* WHAT YOU NEED TO DO:
Output must consist only of the lines of the material below from the one with "Analyst: Predicted affinity is far" through the one with "Engineer: What about combining", each reproduced exactly; no pictures belong in it.

* RECORDS SUPPLIED:
--- START ---

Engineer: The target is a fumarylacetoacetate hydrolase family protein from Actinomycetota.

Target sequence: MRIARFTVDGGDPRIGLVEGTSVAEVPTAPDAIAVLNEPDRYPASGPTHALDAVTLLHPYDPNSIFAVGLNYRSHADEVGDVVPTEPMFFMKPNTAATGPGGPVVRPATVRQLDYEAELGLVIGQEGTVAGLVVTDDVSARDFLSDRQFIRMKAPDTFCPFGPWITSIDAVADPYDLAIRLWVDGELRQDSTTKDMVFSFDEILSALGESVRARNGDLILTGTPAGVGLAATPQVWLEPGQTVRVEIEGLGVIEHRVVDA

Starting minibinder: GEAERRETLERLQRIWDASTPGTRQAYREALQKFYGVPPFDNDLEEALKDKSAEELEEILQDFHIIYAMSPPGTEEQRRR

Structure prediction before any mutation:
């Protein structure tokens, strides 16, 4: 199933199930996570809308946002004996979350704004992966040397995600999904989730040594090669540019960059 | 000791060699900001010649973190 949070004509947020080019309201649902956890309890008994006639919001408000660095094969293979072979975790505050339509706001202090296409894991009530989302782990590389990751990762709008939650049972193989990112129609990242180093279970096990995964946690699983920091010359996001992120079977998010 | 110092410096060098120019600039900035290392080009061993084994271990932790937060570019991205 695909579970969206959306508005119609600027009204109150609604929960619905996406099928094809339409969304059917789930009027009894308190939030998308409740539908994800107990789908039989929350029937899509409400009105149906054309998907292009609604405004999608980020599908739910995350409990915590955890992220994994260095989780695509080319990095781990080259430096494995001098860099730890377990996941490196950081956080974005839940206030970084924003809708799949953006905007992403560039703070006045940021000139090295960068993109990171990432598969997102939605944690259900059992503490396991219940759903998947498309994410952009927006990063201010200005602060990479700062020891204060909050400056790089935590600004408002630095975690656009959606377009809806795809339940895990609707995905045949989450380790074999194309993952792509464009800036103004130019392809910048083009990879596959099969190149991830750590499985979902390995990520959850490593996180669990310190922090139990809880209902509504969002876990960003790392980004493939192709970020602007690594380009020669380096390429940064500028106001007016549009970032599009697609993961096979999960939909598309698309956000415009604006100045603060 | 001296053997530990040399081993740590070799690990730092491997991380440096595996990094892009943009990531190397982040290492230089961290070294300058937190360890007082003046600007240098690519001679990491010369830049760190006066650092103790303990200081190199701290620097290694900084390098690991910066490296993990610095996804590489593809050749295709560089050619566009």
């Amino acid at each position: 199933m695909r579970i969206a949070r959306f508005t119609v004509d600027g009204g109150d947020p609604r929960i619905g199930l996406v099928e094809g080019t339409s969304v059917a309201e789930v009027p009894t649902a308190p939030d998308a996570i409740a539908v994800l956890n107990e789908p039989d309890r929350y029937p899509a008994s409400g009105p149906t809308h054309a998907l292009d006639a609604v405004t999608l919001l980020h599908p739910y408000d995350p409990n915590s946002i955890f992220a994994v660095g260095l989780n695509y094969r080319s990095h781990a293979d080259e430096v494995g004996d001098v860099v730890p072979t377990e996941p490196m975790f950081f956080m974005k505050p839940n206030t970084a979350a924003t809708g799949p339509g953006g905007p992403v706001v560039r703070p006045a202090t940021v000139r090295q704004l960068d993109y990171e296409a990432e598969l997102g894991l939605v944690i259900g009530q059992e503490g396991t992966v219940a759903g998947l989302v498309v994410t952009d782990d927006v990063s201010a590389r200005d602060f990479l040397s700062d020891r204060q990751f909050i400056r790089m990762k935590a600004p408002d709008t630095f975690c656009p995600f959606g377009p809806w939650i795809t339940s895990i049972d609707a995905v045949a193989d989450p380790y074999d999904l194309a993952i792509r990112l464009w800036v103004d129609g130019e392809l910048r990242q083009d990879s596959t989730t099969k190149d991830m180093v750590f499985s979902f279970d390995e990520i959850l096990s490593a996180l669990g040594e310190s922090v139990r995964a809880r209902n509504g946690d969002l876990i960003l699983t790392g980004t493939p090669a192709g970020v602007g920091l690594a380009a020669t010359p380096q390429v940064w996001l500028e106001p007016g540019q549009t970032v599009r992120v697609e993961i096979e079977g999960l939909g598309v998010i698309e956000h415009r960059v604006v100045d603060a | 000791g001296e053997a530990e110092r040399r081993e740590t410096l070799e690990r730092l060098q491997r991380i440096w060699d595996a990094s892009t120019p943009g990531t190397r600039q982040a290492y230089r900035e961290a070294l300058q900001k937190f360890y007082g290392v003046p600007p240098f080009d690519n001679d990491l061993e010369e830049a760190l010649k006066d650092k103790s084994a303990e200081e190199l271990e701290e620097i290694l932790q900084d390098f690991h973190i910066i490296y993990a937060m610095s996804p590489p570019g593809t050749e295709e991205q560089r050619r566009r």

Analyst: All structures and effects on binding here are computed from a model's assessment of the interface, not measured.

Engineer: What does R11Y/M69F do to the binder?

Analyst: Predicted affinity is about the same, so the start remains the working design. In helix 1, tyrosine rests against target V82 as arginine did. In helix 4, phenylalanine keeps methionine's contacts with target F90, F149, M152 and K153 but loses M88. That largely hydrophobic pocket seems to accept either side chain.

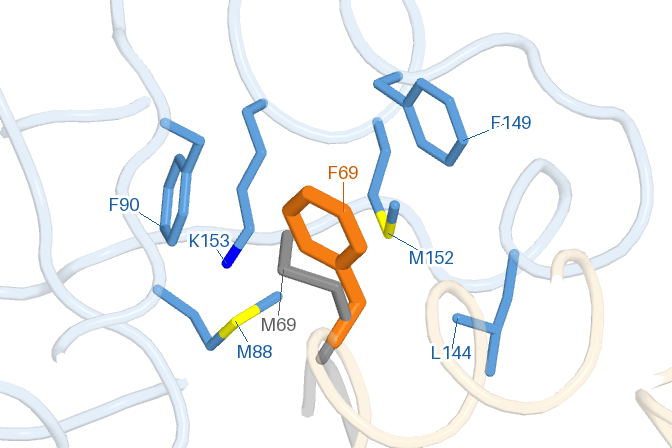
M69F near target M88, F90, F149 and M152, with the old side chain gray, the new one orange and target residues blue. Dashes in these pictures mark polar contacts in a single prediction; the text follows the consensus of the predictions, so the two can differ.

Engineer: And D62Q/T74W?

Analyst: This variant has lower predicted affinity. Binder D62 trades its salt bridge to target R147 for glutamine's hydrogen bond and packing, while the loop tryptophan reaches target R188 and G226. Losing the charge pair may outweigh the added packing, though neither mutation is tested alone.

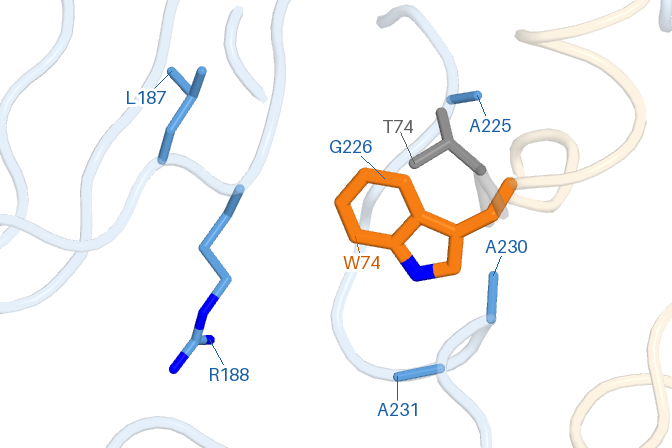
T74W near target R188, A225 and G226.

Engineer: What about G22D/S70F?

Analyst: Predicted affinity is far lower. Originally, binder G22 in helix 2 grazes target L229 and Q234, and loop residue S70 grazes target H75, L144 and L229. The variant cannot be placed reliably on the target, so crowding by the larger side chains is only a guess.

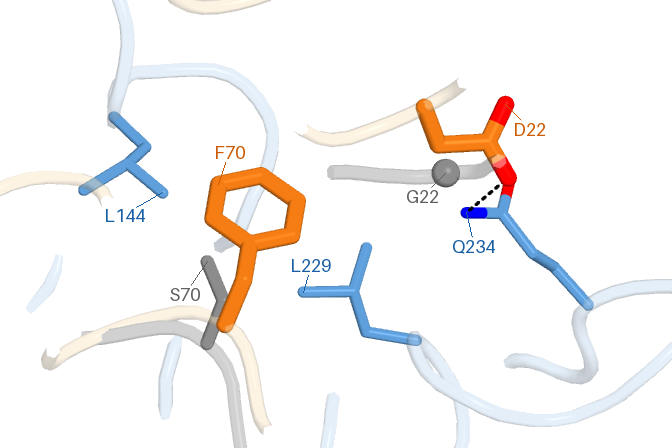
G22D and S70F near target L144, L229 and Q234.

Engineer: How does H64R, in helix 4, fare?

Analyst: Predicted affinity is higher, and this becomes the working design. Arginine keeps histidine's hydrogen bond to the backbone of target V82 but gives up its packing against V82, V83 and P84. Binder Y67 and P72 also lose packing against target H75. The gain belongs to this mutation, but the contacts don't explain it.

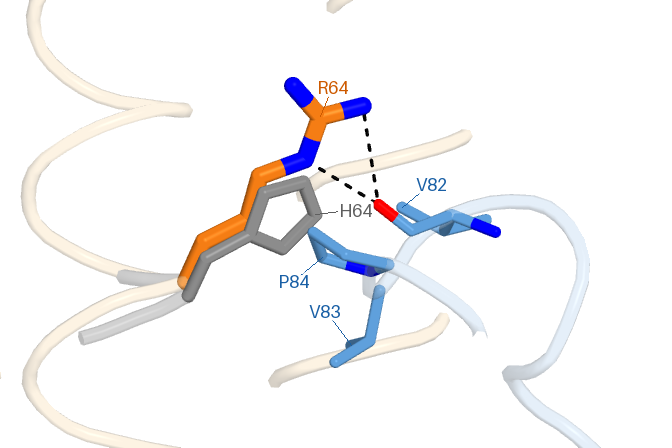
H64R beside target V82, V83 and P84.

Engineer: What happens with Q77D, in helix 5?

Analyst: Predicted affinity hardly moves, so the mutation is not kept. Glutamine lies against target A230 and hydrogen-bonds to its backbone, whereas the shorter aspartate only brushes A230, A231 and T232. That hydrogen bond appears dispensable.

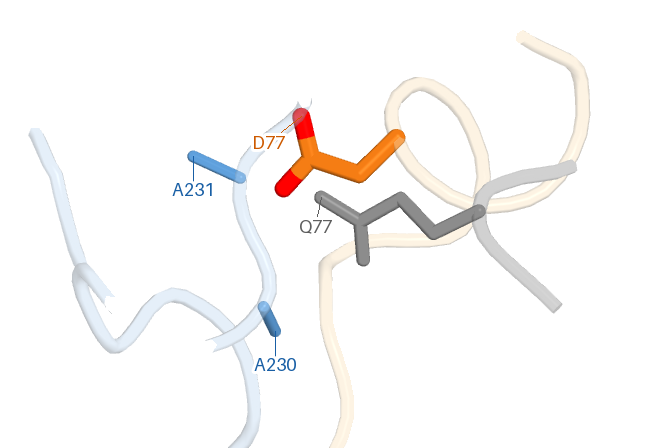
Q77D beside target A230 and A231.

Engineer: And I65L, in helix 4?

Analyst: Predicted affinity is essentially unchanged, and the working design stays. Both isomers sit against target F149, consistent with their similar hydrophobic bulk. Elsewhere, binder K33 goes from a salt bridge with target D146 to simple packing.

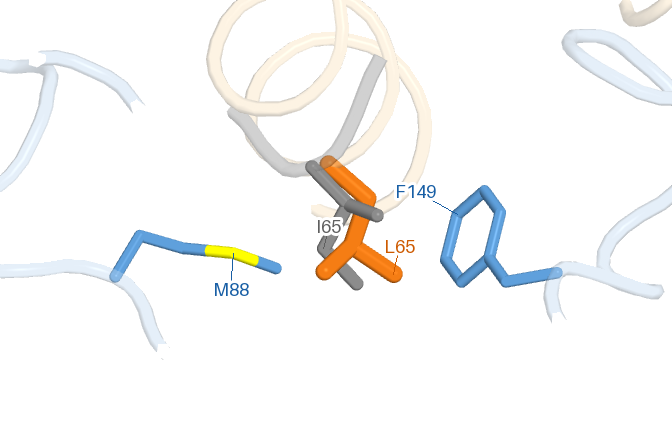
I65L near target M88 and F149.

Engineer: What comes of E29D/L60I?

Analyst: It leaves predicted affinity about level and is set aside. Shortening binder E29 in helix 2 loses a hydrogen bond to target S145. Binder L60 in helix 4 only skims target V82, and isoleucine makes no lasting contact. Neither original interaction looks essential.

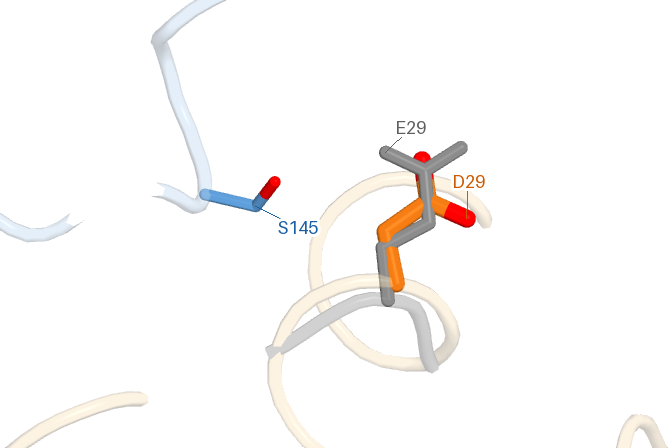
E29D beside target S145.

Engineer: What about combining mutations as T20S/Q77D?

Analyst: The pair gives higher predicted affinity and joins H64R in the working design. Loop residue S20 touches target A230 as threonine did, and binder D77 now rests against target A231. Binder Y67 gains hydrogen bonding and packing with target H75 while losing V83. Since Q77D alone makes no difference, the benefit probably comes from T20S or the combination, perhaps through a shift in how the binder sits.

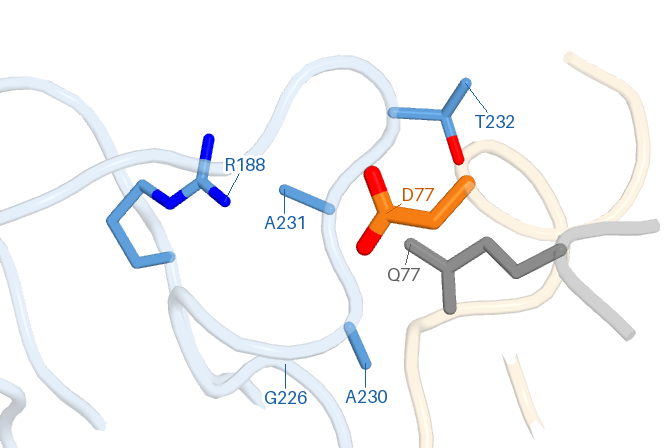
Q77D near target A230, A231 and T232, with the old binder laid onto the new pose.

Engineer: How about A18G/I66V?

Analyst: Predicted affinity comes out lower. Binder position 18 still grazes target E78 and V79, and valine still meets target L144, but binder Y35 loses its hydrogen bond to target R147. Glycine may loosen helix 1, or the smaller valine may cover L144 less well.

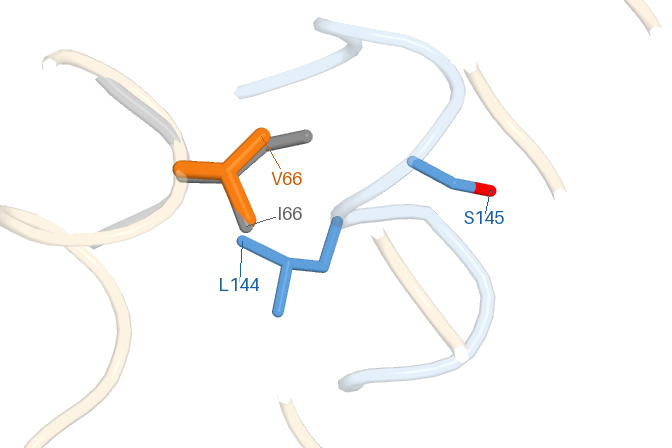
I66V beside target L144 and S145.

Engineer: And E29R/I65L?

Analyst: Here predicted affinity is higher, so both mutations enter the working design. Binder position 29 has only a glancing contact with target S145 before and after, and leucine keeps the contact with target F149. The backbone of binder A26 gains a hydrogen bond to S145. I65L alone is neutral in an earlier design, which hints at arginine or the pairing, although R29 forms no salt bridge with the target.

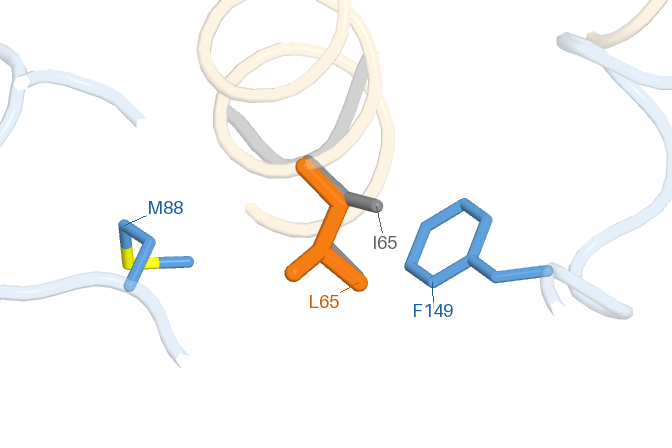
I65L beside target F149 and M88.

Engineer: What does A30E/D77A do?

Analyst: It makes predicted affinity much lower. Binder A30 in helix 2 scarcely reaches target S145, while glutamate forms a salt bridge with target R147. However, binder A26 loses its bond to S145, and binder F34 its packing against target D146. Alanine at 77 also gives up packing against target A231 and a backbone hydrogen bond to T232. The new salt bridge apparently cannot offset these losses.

--- END ---

* ANSWER SPACE:
Analyst: Predicted affinity is far lower. Originally, binder G22 in helix 2 grazes target L229 and Q234, and loop residue S70 grazes target H75, L144 and L229. The variant cannot be placed reliably on the target, so crowding by the larger side chains is only a guess.

G22D and S70F near target L144, L229 and Q234.

Engineer: How does H64R, in helix 4, fare?

Analyst: Predicted affinity is higher, and this becomes the working design. Arginine keeps histidine's hydrogen bond to the backbone of target V82 but gives up its packing against V82, V83 and P84. Binder Y67 and P72 also lose packing against target H75. The gain belongs to this mutation, but the contacts don't explain it.

H64R beside target V82, V83 and P84.

Engineer: What happens with Q77D, in helix 5?

Analyst: Predicted affinity hardly moves, so the mutation is not kept. Glutamine lies against target A230 and hydrogen-bonds to its backbone, whereas the shorter aspartate only brushes A230, A231 and T232. That hydrogen bond appears dispensable.

Q77D beside target A230 and A231.

Engineer: And I65L, in helix 4?

Analyst: Predicted affinity is essentially unchanged, and the working design stays. Both isomers sit against target F149, consistent with their similar hydrophobic bulk. Elsewhere, binder K33 goes from a salt bridge with target D146 to simple packing.

I65L near target M88 and F149.

Engineer: What comes of E29D/L60I?

Analyst: It leaves predicted affinity about level and is set aside. Shortening binder E29 in helix 2 loses a hydrogen bond to target S145. Binder L60 in helix 4 only skims target V82, and isoleucine makes no lasting contact. Neither original interaction looks essential.

E29D beside target S145.

Engineer: What about combining mutations as T20S/Q77D?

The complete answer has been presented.